Dallas Federal Reserve in recent report: Texas to have a 'soft landing' in 2023 but recession not likely

Government
Govgregabbott
Gov. Greg Abbott (R-TX) | Twitter/Gov. Greg Abbott

The Dallas Federal Reserve recently released a report, expecting a "soft landing" in 2023, as the 88th State Legislature discusses how to manage a record-breaking $33 billion budget surplus with a nationwide recession looming.

Gov. Greg Abbott has called for the largest property tax cut in state history, while others say the surplus funds should be used to fund infrastructure, the Texas Standard reported, citing an interview with Emily Kerr, a senior business economist in the Research Department at the Federal Reserve Bank. Kerr said the Texas economy wasn't showing any red flags economically, and opportunities are abundant in the state. Kerr also said she was "hopeful" Texas would be able to outperform the U.S. economy over the next year.

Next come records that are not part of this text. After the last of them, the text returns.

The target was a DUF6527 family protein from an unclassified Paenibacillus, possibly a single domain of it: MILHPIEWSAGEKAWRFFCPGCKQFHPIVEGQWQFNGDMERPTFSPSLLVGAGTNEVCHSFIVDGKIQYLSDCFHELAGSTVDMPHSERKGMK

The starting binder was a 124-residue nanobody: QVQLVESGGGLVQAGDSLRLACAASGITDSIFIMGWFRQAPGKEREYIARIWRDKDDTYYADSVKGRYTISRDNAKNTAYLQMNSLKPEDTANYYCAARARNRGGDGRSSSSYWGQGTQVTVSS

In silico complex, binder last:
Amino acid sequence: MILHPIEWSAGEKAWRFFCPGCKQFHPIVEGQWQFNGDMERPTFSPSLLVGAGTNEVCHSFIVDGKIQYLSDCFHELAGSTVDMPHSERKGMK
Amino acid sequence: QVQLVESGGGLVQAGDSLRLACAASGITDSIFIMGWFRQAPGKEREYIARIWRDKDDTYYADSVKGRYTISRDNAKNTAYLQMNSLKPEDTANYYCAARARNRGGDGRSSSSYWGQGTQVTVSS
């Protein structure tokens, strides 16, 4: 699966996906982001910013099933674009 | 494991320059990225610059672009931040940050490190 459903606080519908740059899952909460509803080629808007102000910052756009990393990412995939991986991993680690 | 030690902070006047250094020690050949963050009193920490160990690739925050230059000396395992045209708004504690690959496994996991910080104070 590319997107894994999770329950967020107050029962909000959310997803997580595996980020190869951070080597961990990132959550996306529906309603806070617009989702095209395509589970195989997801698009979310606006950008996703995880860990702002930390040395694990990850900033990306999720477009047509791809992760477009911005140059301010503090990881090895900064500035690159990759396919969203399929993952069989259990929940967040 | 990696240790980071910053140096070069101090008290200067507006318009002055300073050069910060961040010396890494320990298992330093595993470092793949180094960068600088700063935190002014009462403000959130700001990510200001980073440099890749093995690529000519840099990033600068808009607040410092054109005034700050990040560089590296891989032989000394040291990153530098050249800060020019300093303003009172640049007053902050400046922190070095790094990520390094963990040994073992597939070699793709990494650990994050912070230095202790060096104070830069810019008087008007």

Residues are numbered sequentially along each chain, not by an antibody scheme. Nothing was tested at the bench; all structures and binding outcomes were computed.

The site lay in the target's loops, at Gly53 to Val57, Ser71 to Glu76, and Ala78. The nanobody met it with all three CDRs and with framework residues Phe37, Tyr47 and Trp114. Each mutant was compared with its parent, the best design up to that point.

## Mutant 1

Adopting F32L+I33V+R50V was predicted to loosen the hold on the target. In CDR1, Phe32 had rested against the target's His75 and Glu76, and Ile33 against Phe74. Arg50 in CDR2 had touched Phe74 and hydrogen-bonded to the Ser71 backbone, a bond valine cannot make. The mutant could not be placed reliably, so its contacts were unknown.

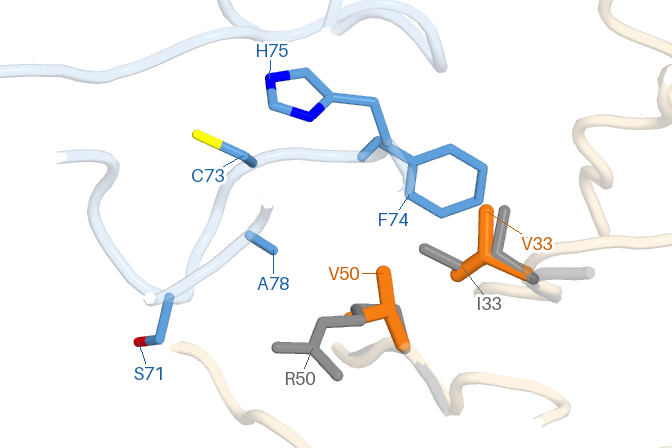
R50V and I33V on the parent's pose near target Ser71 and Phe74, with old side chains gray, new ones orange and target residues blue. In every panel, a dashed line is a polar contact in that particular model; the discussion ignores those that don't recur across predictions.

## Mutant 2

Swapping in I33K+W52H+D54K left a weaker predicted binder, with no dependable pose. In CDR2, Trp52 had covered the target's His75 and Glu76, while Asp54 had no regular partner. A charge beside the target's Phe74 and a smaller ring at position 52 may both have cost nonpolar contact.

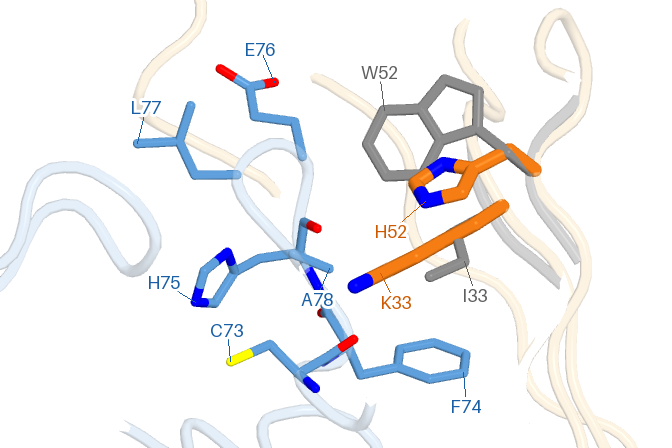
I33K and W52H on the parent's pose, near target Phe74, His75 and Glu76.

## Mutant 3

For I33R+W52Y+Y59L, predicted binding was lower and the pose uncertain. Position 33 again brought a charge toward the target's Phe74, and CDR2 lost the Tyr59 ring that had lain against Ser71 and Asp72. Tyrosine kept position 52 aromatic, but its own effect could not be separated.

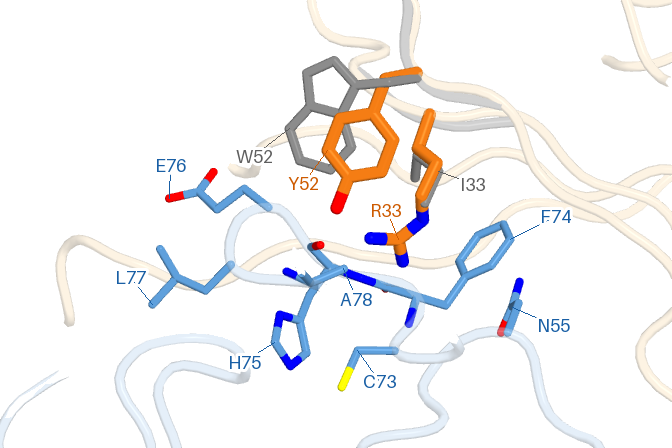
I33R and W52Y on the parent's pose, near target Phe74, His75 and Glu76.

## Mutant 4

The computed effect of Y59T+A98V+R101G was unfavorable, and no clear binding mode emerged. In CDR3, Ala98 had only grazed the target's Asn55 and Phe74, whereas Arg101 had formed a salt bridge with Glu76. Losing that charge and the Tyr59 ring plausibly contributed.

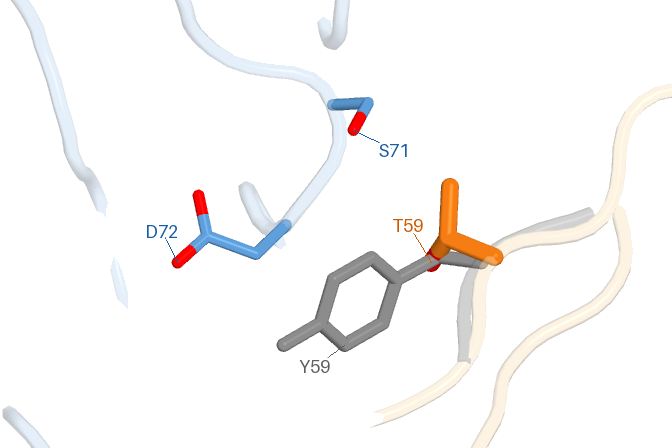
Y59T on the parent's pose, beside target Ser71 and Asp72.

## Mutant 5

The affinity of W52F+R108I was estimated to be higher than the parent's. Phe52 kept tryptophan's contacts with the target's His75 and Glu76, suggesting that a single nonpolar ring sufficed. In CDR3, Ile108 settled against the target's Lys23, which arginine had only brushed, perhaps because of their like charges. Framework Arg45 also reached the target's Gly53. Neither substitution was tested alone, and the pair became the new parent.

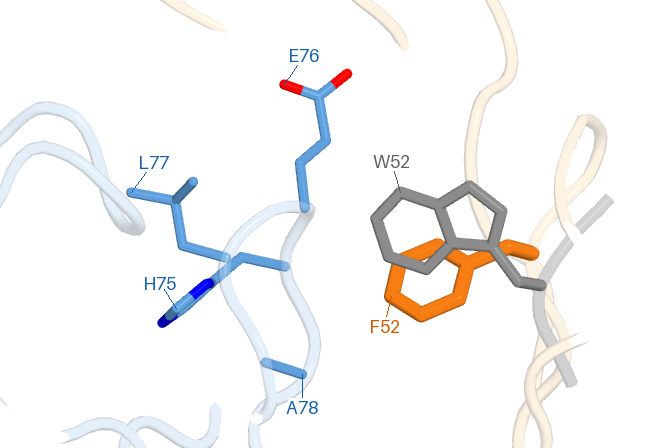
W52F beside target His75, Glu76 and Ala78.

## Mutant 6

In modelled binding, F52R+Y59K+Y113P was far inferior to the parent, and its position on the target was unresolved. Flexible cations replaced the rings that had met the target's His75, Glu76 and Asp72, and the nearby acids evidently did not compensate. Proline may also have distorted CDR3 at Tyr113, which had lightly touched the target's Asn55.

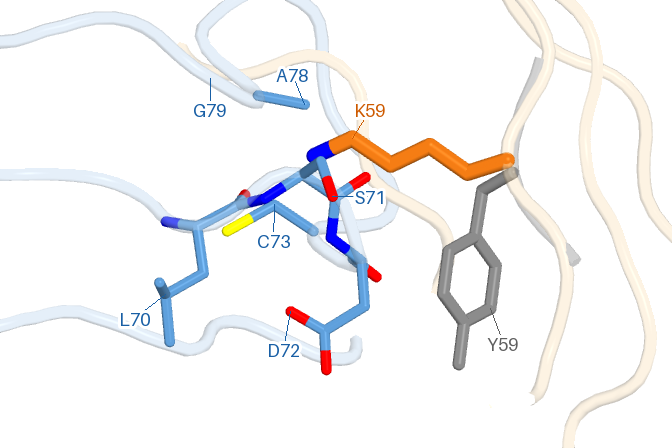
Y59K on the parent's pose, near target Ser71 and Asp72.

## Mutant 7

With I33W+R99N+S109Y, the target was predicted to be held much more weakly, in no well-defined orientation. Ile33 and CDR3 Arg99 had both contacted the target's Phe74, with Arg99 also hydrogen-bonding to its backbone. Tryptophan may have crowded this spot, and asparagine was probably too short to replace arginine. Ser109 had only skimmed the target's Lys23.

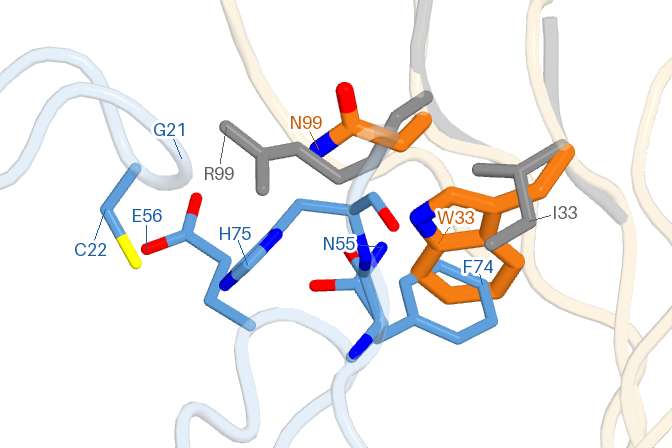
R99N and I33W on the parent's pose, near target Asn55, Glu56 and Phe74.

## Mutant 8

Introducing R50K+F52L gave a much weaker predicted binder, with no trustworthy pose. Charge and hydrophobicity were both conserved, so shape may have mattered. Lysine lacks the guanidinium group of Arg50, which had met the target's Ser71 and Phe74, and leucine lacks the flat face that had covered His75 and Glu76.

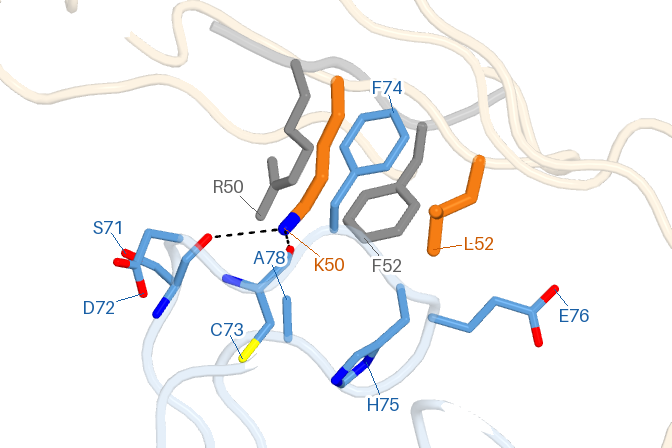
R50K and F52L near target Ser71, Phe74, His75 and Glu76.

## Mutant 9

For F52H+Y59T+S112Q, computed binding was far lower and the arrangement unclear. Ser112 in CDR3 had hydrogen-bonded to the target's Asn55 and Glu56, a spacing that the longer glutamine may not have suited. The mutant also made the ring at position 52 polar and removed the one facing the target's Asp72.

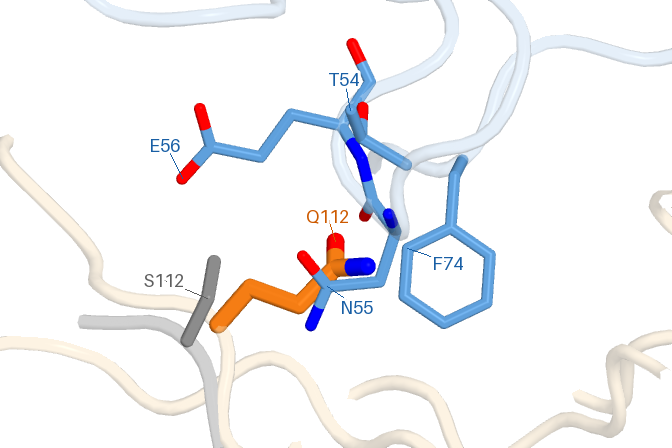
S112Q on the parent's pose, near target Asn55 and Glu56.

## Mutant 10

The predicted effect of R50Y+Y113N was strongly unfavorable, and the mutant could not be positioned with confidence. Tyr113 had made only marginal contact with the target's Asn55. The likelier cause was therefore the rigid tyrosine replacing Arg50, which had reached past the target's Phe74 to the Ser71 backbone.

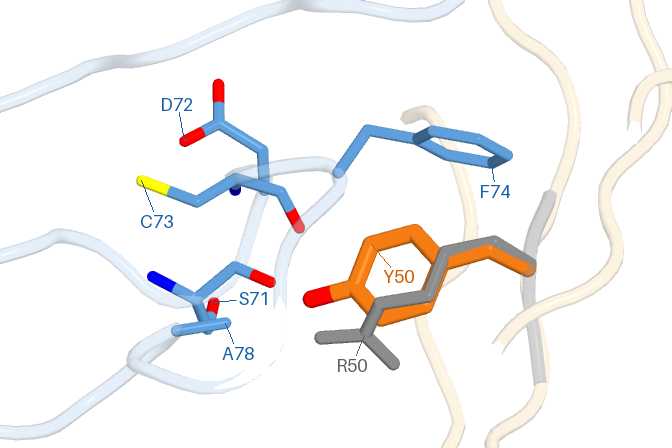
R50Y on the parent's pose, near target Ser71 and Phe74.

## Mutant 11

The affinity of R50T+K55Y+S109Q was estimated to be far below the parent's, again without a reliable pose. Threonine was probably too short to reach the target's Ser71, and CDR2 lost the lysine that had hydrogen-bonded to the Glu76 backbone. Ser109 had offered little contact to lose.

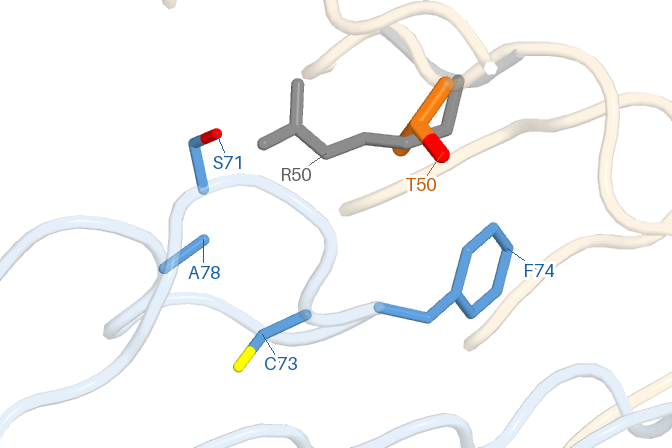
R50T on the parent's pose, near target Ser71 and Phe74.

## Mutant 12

Kerr co-authored research with Ana Pranger which predicted Texas will have a “soft landing” in 2023, adding that price and wage inflation "are expected to slow this year but remain above historical averages… [and] employment growth is expected to slow across the state in 2023, although Texas will likely avoid going into recession this year.”

Abbott tweeted in August of 2022 that half of the budget surplus should go toward property tax relief, giving Texans “the largest property cut ever in the history of Texas.” 

According to the Texas Tribune, Lt. Gov. Dan Patrick said he wants the surplus to increase homestead exemptions for homeowners, but was unsure whether half of the surplus could be used, contrary to Abbott's view on offering property-tax relief.

Crestline Solutions reported that House Speaker Dade Phelan made a suggestion last year that surplus funds be used to invest in infrastructure, and he strongly cautioned against taking a significant portion of the surplus to alleviate property taxes during uncertain financial times.

Previously, the largest property tax cut in Texas history was $14.2 billion in 2009, James Quintero of the Texas Public Policy Foundation said. 

To make good on Abbott’s promise, the Legislature would have to deliver a property tax cut of approximately $20 billion, adjusted for inflation from 2009, according the Labor Department's Bureau of Labor Statistics.

According to Tax-Rates.org, Texas has the third highest median property tax rates in the nation, approximately double that of Florida and 2.5 times that of California.